New documentary “Magnus” screened at the Palace Theatre in Danbury
World chess champion Magnus Carlsen is the subject of the new documentary, “Magnus,” screened at the Palace Theatre in Danbury as part of the Hearst Movie & A Martini series. A new documentary about the Norwegian world chess champion Magnus Carlsen was a hit at a recent screening in Danbury.
“Magnus” traces the quick rise of Magnus Carlsen from a child chess prodigy to his world championship victory in 2013 at the age of 22. Carlsen has held onto that title in subsequent contests.
“I don’t know anything about chess, but I found it incredibly fascinating,” Penelope Forman, of Ridgfield, said of director Benjamin Ree’s personal approach, which includes lots of family videos showing Magnus in the years before he became an international celebrity.
The screening drew about 30 people, including the chess coach at Danbury High School, Gary Budzinski, who said he met Carlsen at the world championship match in New York City last November.
When I asked Budzinski how Carlsen compares with American chess legend Bobby Fisher, he said, “That’s a really tough question. Fisher was the greatest player of all time, but you’re talking about the years from 1970 to 1972. Their styles of play are very different and I don’t think you can compare champions from different eras. You’d have to have Fisher at his peak play Carlsen at his peak. … I don’t think there is any doubt that Magnus will be in the top 10 of all time.”
Nine-year-old Andre Lladri, of Danbury, came to the movie with his mother, Christina, who said her son was just starting to get into the game. She thinks the concentration and strategy involved in chess will help him in his other classes. Andre said that so far he is having lots of fun playing chess.
Although “Magnus” shows how the chess prodigy was shunned by his classmates when he was a schoolboy, it also makes it clear that his father and mother and two sisters were a great support system.
“He had so much love from them,” one woman in the audience said in the discussion after the documentary. “You can see that in the home movies of him playing chess as a boy.”
One of the audience members raised a question that resulted in some lively discussion: Why aren’t there women chess champions?

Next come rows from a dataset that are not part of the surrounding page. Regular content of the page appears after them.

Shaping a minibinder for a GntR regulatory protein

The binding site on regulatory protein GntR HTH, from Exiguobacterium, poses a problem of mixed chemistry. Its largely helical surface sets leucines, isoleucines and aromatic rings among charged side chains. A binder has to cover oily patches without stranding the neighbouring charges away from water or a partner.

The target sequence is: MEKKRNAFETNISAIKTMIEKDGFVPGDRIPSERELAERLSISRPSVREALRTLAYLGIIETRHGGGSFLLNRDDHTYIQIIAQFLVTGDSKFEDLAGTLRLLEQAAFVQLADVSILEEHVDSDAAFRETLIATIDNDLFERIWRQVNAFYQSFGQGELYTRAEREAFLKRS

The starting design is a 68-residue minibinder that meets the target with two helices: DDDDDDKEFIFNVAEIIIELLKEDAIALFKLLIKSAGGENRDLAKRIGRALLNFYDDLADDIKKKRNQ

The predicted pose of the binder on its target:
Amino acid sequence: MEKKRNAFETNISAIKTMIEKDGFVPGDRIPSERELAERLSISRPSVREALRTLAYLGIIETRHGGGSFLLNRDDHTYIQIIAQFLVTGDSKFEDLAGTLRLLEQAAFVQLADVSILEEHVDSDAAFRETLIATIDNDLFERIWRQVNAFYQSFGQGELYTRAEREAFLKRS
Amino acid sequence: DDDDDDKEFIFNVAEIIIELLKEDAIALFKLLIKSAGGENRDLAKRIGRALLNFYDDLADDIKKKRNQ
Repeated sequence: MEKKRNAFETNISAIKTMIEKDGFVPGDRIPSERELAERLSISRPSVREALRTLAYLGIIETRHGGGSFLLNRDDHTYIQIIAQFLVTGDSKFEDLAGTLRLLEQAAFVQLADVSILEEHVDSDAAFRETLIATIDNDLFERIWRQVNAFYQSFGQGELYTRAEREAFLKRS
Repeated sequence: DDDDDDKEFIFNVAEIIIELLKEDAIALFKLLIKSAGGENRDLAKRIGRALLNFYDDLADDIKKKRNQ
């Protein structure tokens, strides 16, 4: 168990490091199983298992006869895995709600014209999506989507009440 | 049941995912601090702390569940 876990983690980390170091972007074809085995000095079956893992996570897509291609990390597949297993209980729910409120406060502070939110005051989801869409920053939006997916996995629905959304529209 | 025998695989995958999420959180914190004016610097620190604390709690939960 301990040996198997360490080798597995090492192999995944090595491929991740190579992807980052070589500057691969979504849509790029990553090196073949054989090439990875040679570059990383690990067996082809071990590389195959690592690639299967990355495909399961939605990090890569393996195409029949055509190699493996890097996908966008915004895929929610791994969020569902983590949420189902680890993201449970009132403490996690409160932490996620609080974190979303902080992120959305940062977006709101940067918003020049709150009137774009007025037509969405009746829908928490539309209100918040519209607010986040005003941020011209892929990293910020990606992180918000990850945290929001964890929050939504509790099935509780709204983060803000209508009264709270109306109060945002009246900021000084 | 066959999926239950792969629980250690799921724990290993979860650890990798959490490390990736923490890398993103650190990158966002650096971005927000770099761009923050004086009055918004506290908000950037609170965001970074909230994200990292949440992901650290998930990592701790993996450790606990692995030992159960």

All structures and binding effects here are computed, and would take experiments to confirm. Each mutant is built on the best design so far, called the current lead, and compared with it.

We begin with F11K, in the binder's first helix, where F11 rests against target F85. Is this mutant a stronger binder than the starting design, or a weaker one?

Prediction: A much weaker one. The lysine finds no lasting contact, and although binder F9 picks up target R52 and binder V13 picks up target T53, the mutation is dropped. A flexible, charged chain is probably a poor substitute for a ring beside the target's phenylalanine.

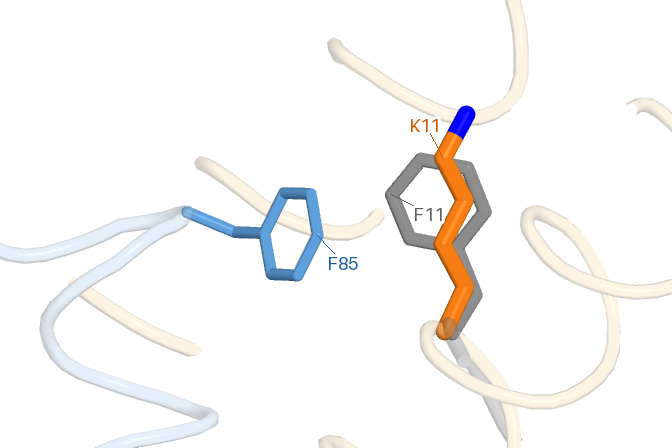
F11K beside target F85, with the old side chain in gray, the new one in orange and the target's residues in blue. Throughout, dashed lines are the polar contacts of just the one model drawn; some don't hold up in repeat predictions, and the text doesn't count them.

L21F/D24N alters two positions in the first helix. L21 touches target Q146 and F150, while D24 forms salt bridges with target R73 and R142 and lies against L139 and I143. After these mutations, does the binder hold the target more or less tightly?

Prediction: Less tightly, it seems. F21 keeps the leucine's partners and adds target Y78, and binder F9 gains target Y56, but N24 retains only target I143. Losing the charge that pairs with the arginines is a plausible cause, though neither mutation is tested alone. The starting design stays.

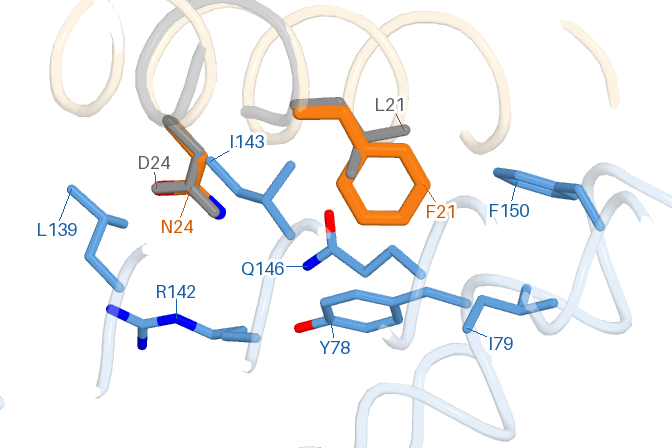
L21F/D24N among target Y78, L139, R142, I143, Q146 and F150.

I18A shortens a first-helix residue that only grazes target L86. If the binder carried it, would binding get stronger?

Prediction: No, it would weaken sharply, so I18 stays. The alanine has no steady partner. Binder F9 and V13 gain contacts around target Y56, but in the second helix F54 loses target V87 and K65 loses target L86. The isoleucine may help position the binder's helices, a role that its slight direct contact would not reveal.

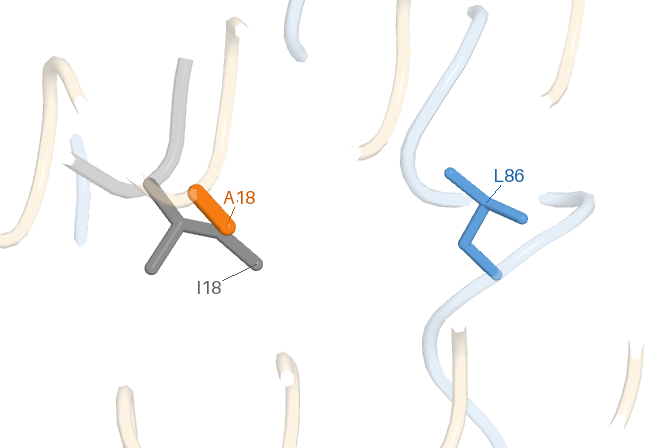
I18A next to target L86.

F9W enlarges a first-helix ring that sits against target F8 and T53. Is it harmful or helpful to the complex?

In all of the movie’s matches we never see a woman competing. An audience member speculated that it’s a matter of the different spatial senses of men and women, but others felt it might simply be a matter of parents and schools not encouraging girls to get into a game so dominated by men.
Budzinski said the game is more popular in the United States than sports like golf and tennis, with recent studies showing 35 million regular chess players, as opposed to 24 million golfers and 17 million people who play tennis.
Chess develops memory, concentration, focus and logical thinking, Budzinski pointed out.
“I think it can help you become a better mathematician,” he said of the way it sharpens the minds of the high school students he coaches.